博物學與文學之間的關(guān)系,是一個既古老又新鮮的話題,尤其在當下的“博物學”研究復興中具有獨特的意義。不過細察之,今天與“博物文化”相關(guān)的學術(shù)類目,至少包含以下幾種:中國傳統(tǒng)文化背景下的名物學、西方博物學、博物館學與作為博物學分支之一、輔助手段的博物畫(或稱之為博物學插圖)。簡要地從上述不同向度進行異質(zhì)性、綜合性辨析,顯然比籠統(tǒng)地談“博物學”這個概念,更有益于精準而透辟地探討“博物文化”對于文學潮流、文學創(chuàng)作的影響。要言之,上述幾種向度既有重合又有交叉,并由此塑造了一種本深末茂的“博物詩學”。

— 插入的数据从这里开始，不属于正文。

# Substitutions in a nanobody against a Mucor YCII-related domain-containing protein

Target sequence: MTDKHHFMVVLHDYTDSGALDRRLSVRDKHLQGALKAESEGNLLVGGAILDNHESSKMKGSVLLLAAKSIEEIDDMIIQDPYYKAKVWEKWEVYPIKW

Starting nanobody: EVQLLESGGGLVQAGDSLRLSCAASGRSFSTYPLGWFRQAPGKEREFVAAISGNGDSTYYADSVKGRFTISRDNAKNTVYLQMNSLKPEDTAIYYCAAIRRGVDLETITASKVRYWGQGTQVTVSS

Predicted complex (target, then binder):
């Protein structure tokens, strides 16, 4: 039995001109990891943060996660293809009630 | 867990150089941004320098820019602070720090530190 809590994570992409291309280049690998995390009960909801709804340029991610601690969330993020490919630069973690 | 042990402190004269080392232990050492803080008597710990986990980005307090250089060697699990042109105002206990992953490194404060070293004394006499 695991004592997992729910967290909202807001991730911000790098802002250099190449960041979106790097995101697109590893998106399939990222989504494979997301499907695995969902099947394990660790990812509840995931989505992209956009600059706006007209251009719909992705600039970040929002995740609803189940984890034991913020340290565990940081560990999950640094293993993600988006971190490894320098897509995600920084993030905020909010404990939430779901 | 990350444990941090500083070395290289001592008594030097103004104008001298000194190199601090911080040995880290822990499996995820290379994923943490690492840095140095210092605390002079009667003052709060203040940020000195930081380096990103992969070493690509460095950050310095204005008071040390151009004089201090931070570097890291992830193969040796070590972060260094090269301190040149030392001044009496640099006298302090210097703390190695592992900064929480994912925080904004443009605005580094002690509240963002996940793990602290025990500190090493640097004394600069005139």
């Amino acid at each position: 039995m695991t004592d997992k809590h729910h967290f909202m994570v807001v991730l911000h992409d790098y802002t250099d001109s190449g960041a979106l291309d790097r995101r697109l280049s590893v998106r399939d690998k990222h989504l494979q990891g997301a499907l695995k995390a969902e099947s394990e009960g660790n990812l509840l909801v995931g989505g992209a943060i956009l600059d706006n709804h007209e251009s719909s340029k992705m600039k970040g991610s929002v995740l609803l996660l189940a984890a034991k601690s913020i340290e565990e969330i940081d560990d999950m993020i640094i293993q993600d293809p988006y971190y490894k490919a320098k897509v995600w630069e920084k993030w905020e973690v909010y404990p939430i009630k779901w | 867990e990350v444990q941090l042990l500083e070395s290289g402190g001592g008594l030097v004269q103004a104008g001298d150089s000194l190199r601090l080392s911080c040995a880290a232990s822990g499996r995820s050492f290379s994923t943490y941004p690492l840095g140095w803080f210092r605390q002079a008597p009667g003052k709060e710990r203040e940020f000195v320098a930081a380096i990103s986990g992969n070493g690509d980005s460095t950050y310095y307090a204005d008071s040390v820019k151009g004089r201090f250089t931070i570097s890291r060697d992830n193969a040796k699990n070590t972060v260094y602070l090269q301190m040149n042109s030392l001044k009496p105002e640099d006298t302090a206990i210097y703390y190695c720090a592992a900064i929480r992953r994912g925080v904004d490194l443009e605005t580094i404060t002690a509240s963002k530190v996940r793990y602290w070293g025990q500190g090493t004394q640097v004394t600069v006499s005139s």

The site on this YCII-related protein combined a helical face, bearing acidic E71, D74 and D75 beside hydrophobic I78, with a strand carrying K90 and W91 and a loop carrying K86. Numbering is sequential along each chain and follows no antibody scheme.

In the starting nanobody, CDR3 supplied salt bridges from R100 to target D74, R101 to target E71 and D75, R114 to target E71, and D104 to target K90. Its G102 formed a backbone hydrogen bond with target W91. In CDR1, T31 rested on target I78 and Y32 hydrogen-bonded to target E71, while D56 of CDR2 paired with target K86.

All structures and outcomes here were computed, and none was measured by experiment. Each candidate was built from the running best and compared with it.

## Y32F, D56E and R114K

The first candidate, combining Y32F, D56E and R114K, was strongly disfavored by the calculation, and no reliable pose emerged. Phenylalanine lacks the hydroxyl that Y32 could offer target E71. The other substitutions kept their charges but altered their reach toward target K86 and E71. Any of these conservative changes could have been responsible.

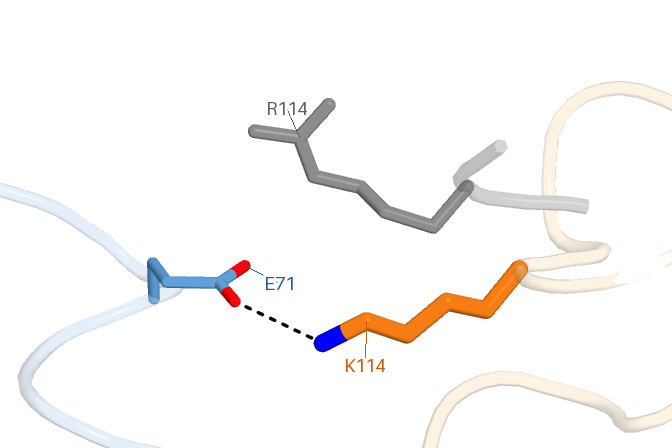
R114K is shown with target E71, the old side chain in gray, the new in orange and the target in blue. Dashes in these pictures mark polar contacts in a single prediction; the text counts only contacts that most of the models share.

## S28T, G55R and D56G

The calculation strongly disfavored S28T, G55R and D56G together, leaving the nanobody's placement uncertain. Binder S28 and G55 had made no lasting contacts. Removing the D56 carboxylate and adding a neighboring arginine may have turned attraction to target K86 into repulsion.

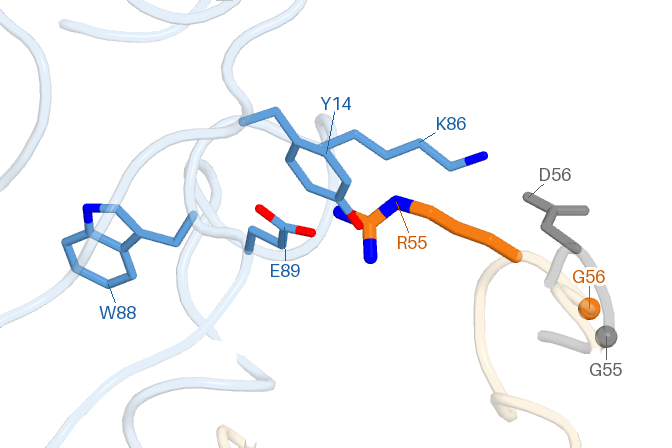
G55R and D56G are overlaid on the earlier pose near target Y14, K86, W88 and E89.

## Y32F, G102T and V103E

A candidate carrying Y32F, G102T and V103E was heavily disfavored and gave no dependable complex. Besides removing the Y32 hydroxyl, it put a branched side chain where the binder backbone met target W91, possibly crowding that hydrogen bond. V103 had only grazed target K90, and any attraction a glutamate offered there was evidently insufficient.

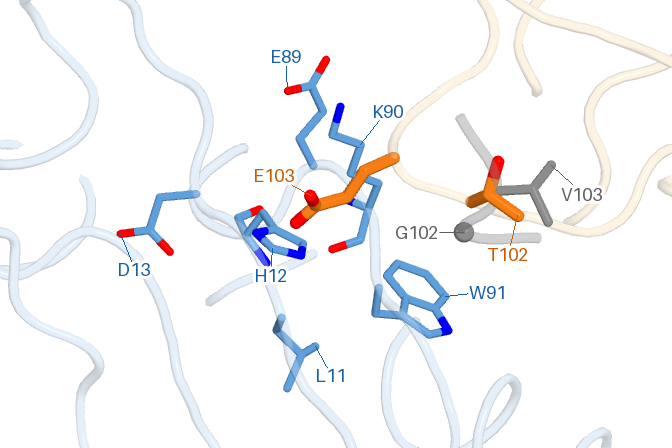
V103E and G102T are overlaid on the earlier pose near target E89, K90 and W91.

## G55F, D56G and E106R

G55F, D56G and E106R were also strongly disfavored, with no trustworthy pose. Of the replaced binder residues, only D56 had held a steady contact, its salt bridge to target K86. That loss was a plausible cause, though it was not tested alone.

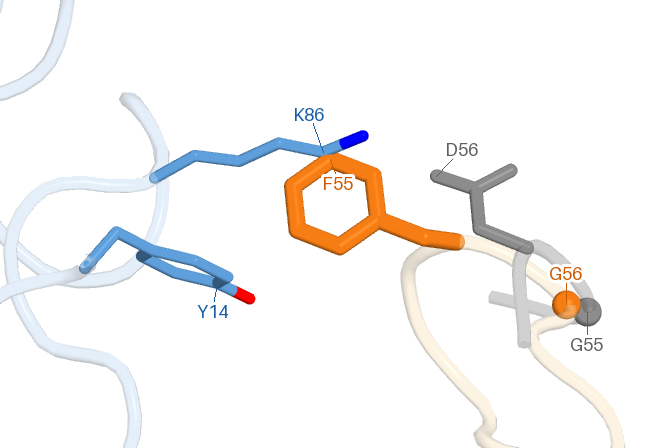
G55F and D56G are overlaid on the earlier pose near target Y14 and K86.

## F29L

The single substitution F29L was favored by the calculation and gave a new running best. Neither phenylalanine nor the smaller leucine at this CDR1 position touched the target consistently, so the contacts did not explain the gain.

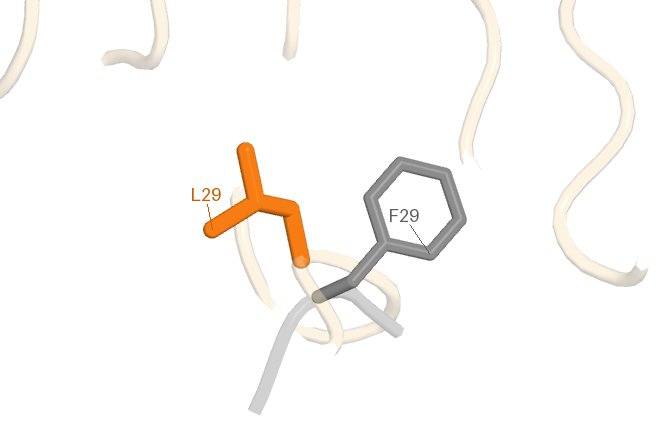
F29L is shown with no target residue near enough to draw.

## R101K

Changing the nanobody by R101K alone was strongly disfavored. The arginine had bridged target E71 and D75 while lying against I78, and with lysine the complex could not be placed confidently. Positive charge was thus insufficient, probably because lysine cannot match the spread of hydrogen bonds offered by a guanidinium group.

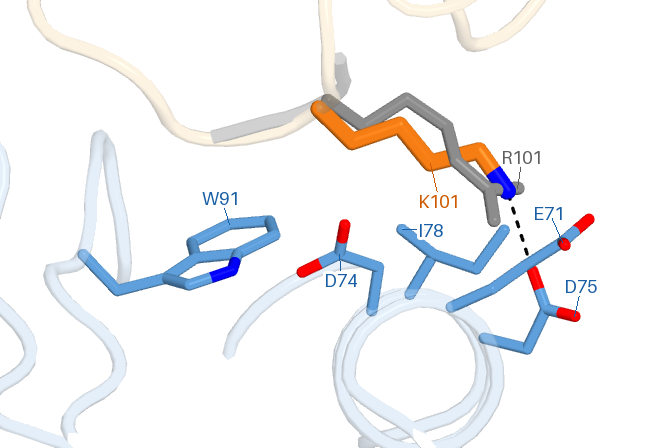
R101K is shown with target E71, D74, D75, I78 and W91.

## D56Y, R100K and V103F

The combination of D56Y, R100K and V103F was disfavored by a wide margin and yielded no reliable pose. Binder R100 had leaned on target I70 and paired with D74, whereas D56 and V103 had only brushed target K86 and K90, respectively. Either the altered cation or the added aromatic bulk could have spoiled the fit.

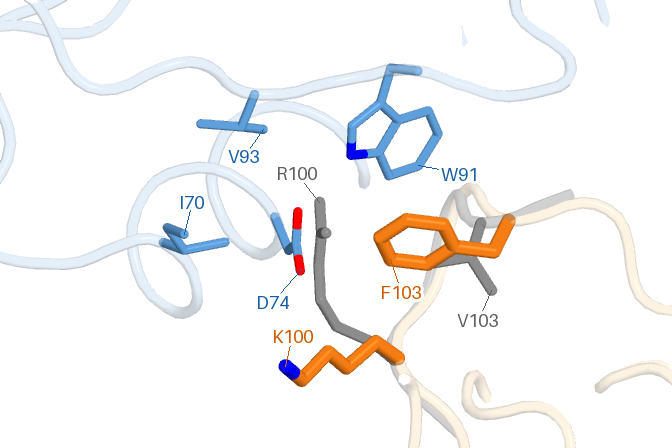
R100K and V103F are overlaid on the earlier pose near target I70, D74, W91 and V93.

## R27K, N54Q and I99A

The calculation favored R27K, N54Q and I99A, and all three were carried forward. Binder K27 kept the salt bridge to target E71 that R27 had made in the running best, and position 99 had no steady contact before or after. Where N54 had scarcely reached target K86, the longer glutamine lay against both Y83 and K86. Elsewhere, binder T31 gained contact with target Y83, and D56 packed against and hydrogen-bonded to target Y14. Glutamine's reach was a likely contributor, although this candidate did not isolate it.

參照揚之水的觀點,中國傳統(tǒng)的“名物學”大致有兩個主要特征:
1.多識而雜——不僅僅局限于“鳥獸草木”范疇的植物與動物,而是“自天文地理,宮室器用,山川草木,鳥獸蟲魚,靡一不具”,因而從一開始就帶有多識博聞、校名述異的廣義博物學色彩,參照今天的科學分類體系大概包含了植物學、動物學、天文學、地理學、礦物學、建筑學、服飾學、器物學、醫(yī)藥學、考古學、人類學、社會學、歷史學、哲學、文學、語言學等,是一個非常寬泛的“博物學”概念,在不同的歷史階段中又往往帶有注釋經(jīng)典、訓詁文獻、考訂語言的“經(jīng)學”“小學”特征;而其中“述異博奇”這一特性又與經(jīng)史子集之“子部”中“小說”類存在密切關(guān)聯(lián),譬如《夢溪筆談》《山海經(jīng)》中對神話傳說、奇禽異木的浪漫主義描述。這些都決定了“名物學”蕪雜原生地兼具(同時也是不徹底地呈現(xiàn))自然主義、人文主義和浪漫主義色彩——一方面如果僅從現(xiàn)代科學分類體系、啟蒙的意義上來講是有邏輯缺陷的;一方面又因此包容萬象、體類繁多、引人遐思。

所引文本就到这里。